Ужасает, однако, то, что вопреки здравому смыслу он также начинает кривляться вслед за тобою, и дует на тебя, и бормочет прямо в глаза: «Рассыпься, дурак, рассыпься!»
Вот и не знаешь, кому верить – ему или себе? – и мучаешься над мировыми загадками, и сомневаешься, и строишь глупые рожи, пока не плюнешь на него в сердцах и не пойдешь прочь, довольный уже тем, что он тоже очищает позицию и вопрос о твоем бессмертии остается пока открытым.
Попробуйте часок-другой провести перед зеркалом, и вы поймете меня.
Но мои сомнения были еще мучительнее. Через несколько минут задумчивого противостояния передо мной возникали портреты тех самых существ, которые когда-то здесь обитали и глядели на себя в различные зеркала.

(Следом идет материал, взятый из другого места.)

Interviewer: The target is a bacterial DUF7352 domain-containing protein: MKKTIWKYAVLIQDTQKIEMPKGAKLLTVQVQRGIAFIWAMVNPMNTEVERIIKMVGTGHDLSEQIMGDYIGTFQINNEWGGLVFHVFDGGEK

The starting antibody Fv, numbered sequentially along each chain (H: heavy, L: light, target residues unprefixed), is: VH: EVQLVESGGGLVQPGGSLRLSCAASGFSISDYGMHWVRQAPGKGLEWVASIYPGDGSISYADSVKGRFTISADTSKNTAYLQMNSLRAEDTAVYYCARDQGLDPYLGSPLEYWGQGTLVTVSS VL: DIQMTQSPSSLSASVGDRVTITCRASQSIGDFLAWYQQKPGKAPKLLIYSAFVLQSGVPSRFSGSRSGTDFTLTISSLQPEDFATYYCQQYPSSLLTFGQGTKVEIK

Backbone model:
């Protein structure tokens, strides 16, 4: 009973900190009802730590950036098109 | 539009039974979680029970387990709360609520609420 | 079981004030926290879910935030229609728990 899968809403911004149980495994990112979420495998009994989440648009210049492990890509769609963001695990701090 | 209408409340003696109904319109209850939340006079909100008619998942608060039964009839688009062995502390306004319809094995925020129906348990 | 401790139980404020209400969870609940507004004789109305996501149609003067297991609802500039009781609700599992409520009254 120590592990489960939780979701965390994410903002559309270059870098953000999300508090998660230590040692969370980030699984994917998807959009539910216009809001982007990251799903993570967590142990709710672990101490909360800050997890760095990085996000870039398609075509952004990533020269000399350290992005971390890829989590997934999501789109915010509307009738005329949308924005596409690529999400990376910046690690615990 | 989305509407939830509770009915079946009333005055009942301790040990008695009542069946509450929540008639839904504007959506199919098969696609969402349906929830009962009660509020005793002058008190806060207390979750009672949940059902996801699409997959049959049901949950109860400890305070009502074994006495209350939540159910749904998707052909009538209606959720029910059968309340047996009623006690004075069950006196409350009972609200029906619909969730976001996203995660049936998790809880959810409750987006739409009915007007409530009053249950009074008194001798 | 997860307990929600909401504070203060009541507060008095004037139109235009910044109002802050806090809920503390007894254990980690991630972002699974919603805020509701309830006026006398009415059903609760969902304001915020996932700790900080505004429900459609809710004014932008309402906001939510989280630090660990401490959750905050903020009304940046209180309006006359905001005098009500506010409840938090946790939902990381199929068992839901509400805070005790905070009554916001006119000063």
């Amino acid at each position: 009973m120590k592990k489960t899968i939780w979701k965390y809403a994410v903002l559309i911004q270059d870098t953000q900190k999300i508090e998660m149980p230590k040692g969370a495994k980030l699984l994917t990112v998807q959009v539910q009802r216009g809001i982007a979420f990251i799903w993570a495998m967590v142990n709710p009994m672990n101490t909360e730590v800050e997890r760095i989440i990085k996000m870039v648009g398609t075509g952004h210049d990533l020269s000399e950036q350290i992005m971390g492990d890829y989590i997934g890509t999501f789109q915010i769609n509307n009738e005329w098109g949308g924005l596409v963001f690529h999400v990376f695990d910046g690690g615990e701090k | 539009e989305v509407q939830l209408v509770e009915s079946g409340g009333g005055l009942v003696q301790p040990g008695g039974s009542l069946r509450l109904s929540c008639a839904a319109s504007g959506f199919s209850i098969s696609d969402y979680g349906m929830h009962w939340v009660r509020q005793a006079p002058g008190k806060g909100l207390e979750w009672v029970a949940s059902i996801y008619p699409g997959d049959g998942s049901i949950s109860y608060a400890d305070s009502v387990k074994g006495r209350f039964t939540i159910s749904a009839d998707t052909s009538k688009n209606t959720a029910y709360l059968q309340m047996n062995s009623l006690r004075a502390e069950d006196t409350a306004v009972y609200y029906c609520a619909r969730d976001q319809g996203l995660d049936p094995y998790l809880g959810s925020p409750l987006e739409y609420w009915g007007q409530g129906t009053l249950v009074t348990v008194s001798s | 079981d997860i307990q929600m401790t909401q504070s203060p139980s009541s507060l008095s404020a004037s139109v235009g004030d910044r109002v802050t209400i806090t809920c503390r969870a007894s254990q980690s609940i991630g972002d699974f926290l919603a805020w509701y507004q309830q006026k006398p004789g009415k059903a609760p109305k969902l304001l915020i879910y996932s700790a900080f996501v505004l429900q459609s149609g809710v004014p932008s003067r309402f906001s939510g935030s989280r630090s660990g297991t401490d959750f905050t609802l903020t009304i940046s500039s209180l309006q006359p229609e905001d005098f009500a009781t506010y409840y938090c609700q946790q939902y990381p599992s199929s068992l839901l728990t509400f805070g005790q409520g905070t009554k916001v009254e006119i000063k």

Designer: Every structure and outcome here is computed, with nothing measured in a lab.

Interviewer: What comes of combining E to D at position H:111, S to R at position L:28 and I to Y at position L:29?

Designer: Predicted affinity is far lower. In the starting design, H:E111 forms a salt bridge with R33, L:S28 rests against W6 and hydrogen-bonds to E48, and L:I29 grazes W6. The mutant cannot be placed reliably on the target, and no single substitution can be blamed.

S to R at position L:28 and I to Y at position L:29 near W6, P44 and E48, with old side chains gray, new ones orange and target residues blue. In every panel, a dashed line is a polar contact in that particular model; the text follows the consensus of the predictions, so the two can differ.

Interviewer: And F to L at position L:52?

Своей непривлекательной внешностью они оттесняли на задний план мое собственное исконное изображение – какое я всегда знал за собой и мог бы подтвердить это десятками фотокарточек. Теперь оно подергивалось ухмылками и прищурками, оно закатывало глаза, и финтило носом, и намыливалось для бритья, и слезилось, и пузырило щеки, и выдавливало из себя угри и прыщи, хотя сам я при этом ничего такого не делал, но сохранял изо всех сил спокойствие и серьезность. Мне приходилось сдерживаться из боязни, что мое лицо по старому обычаю захочет прийти в соответствие со своим отражением. Тогда бы, передразнивая чужие гримасы, я бы окончательно свихнулся как самостоятельная единица. Поэтому, подходя к зеркалу, я всякий раз принимал каменное выражение.